Exercise: Please filter the entries for the word "nanobody" and copy every line that has it.

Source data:
────

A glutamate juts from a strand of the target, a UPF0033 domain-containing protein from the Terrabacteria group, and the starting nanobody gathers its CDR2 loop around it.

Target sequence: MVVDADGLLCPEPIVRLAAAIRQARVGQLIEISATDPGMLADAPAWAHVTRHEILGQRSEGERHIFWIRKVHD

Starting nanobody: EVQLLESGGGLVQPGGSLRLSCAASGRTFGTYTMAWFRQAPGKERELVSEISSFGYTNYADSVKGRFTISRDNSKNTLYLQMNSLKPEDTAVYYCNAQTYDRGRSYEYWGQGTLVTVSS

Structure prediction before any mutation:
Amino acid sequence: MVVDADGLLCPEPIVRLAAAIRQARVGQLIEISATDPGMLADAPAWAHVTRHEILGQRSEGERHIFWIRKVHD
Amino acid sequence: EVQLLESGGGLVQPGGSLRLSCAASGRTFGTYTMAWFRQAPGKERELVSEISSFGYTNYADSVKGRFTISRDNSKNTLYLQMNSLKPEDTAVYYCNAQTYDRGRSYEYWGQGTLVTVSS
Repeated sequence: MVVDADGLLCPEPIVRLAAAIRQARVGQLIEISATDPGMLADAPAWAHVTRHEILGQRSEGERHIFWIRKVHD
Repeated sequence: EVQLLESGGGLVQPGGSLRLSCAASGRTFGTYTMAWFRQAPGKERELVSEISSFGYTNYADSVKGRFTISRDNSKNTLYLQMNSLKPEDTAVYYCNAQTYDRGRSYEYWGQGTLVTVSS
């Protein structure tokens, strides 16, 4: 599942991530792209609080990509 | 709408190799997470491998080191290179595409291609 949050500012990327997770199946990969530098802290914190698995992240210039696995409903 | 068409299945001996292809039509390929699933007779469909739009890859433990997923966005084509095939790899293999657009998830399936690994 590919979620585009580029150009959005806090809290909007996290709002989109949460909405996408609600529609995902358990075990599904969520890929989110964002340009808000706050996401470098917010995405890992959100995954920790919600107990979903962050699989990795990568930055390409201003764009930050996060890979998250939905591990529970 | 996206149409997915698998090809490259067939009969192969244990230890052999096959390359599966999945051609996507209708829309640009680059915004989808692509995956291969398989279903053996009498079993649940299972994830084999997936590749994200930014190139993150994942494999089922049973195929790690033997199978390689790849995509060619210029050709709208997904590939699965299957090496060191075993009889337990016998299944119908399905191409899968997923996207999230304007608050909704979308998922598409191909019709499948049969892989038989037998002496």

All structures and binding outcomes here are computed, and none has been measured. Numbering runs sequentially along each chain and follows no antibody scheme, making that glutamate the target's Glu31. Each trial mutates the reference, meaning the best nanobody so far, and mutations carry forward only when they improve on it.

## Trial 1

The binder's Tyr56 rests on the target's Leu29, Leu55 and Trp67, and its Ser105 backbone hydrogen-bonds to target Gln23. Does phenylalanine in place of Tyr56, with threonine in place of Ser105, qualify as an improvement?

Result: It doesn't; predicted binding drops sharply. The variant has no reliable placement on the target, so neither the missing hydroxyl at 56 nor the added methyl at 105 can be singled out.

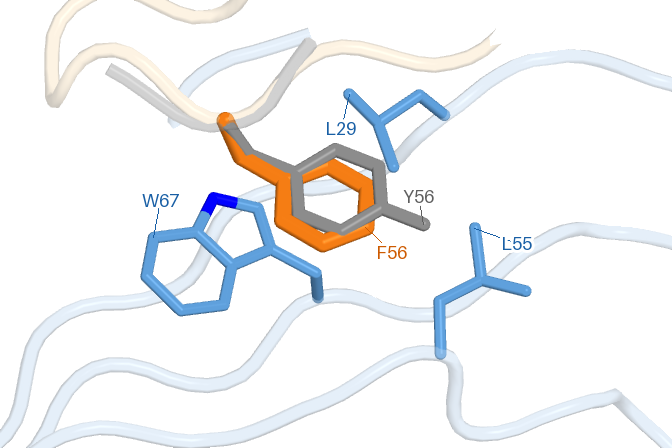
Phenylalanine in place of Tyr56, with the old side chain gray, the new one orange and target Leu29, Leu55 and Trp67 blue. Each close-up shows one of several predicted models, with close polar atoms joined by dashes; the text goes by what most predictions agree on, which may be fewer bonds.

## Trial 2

────

Response for this exercise:
A glutamate juts from a strand of the target, a UPF0033 domain-containing protein from the Terrabacteria group, and the starting nanobody gathers its CDR2 loop around it.
Starting nanobody: EVQLLESGGGLVQPGGSLRLSCAASGRTFGTYTMAWFRQAPGKERELVSEISSFGYTNYADSVKGRFTISRDNSKNTLYLQMNSLKPEDTAVYYCNAQTYDRGRSYEYWGQGTLVTVSS
All structures and binding outcomes here are computed, and none has been measured. Numbering runs sequentially along each chain and follows no antibody scheme, making that glutamate the target's Glu31. Each trial mutates the reference, meaning the best nanobody so far, and mutations carry forward only when they improve on it.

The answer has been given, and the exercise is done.